YOUR TASK:
Write each entry out again verbatim, pictures excluded.

─── RECORDS FOR THE TASK ───

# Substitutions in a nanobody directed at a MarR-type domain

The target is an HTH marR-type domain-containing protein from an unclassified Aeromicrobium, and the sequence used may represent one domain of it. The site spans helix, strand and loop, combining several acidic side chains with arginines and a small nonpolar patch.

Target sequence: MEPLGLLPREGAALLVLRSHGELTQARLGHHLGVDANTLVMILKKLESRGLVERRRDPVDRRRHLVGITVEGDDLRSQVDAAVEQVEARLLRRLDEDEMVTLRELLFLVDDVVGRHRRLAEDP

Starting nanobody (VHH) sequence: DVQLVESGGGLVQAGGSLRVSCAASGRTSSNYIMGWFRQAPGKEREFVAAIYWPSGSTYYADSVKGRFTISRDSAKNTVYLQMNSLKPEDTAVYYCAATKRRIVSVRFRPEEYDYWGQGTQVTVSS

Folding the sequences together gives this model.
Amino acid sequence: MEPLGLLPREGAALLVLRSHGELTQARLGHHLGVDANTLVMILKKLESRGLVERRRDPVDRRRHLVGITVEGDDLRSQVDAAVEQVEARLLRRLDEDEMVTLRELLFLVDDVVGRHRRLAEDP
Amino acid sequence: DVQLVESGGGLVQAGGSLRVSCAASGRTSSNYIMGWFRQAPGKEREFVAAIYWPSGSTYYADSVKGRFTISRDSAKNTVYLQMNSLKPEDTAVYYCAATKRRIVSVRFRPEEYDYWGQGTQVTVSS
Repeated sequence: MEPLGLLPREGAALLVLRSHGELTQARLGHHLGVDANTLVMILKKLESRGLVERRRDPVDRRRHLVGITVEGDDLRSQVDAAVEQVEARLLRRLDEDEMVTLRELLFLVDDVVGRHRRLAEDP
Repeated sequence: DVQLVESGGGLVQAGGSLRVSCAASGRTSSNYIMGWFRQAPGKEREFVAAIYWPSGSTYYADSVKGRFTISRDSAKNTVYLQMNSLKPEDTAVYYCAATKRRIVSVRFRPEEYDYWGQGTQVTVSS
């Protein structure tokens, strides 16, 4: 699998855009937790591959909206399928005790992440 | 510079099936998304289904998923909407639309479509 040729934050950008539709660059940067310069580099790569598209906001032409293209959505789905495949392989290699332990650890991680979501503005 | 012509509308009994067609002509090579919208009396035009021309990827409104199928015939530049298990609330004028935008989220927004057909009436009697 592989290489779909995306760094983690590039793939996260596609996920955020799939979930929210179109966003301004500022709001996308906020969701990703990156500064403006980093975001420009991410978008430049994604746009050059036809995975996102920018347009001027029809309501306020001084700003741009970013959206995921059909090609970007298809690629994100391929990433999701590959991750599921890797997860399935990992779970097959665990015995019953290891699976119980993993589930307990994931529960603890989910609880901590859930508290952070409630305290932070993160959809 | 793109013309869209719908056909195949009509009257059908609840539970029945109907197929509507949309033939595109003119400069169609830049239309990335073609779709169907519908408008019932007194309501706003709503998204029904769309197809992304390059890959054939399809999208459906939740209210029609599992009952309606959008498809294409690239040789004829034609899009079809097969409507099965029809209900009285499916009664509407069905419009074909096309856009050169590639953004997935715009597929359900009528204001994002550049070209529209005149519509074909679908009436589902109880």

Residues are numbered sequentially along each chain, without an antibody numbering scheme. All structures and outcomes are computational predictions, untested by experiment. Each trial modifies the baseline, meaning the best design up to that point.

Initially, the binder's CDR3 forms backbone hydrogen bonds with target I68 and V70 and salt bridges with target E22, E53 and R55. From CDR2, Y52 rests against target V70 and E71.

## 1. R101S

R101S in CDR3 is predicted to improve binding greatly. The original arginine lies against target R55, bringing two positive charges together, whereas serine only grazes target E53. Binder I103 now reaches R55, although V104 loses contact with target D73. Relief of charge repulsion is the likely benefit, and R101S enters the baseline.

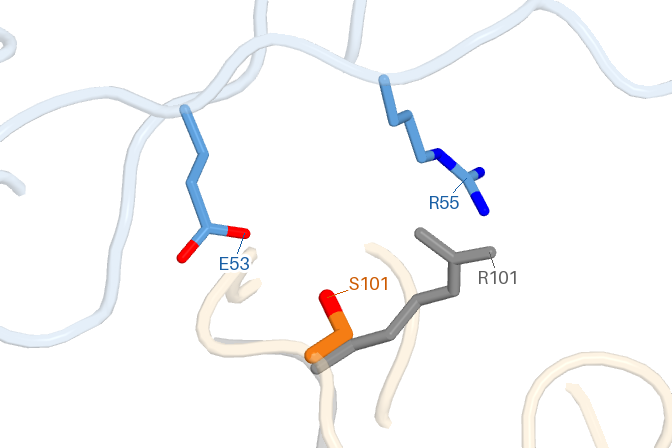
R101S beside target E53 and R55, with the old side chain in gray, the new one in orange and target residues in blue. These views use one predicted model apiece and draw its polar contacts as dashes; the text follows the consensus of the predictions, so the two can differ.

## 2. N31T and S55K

───

ANSWER FOR THE TASK:
# Substitutions in a nanobody directed at a MarR-type domain

The target is an HTH marR-type domain-containing protein from an unclassified Aeromicrobium, and the sequence used may represent one domain of it. The site spans helix, strand and loop, combining several acidic side chains with arginines and a small nonpolar patch.

Target sequence: MEPLGLLPREGAALLVLRSHGELTQARLGHHLGVDANTLVMILKKLESRGLVERRRDPVDRRRHLVGITVEGDDLRSQVDAAVEQVEARLLRRLDEDEMVTLRELLFLVDDVVGRHRRLAEDP

Starting nanobody (VHH) sequence: DVQLVESGGGLVQAGGSLRVSCAASGRTSSNYIMGWFRQAPGKEREFVAAIYWPSGSTYYADSVKGRFTISRDSAKNTVYLQMNSLKPEDTAVYYCAATKRRIVSVRFRPEEYDYWGQGTQVTVSS

Folding the sequences together gives this model.
Amino acid sequence: MEPLGLLPREGAALLVLRSHGELTQARLGHHLGVDANTLVMILKKLESRGLVERRRDPVDRRRHLVGITVEGDDLRSQVDAAVEQVEARLLRRLDEDEMVTLRELLFLVDDVVGRHRRLAEDP
Amino acid sequence: DVQLVESGGGLVQAGGSLRVSCAASGRTSSNYIMGWFRQAPGKEREFVAAIYWPSGSTYYADSVKGRFTISRDSAKNTVYLQMNSLKPEDTAVYYCAATKRRIVSVRFRPEEYDYWGQGTQVTVSS
Repeated sequence: MEPLGLLPREGAALLVLRSHGELTQARLGHHLGVDANTLVMILKKLESRGLVERRRDPVDRRRHLVGITVEGDDLRSQVDAAVEQVEARLLRRLDEDEMVTLRELLFLVDDVVGRHRRLAEDP
Repeated sequence: DVQLVESGGGLVQAGGSLRVSCAASGRTSSNYIMGWFRQAPGKEREFVAAIYWPSGSTYYADSVKGRFTISRDSAKNTVYLQMNSLKPEDTAVYYCAATKRRIVSVRFRPEEYDYWGQGTQVTVSS
């Protein structure tokens, strides 16, 4: 699998855009937790591959909206399928005790992440 | 510079099936998304289904998923909407639309479509 040729934050950008539709660059940067310069580099790569598209906001032409293209959505789905495949392989290699332990650890991680979501503005 | 012509509308009994067609002509090579919208009396035009021309990827409104199928015939530049298990609330004028935008989220927004057909009436009697 592989290489779909995306760094983690590039793939996260596609996920955020799939979930929210179109966003301004500022709001996308906020969701990703990156500064403006980093975001420009991410978008430049994604746009050059036809995975996102920018347009001027029809309501306020001084700003741009970013959206995921059909090609970007298809690629994100391929990433999701590959991750599921890797997860399935990992779970097959665990015995019953290891699976119980993993589930307990994931529960603890989910609880901590859930508290952070409630305290932070993160959809 | 793109013309869209719908056909195949009509009257059908609840539970029945109907197929509507949309033939595109003119400069169609830049239309990335073609779709169907519908408008019932007194309501706003709503998204029904769309197809992304390059890959054939399809999208459906939740209210029609599992009952309606959008498809294409690239040789004829034609899009079809097969409507099965029809209900009285499916009664509407069905419009074909096309856009050169590639953004997935715009597929359900009528204001994002550049070209529209005149519509074909679908009436589902109880």

Residues are numbered sequentially along each chain, without an antibody numbering scheme. All structures and outcomes are computational predictions, untested by experiment. Each trial modifies the baseline, meaning the best design up to that point.

Initially, the binder's CDR3 forms backbone hydrogen bonds with target I68 and V70 and salt bridges with target E22, E53 and R55. From CDR2, Y52 rests against target V70 and E71.

## 1. R101S

R101S in CDR3 is predicted to improve binding greatly. The original arginine lies against target R55, bringing two positive charges together, whereas serine only grazes target E53. Binder I103 now reaches R55, although V104 loses contact with target D73. Relief of charge repulsion is the likely benefit, and R101S enters the baseline.

R101S beside target E53 and R55, with the old side chain in gray, the new one in orange and target residues in blue. These views use one predicted model apiece and draw its polar contacts as dashes; the text follows the consensus of the predictions, so the two can differ.

## 2. N31T and S55K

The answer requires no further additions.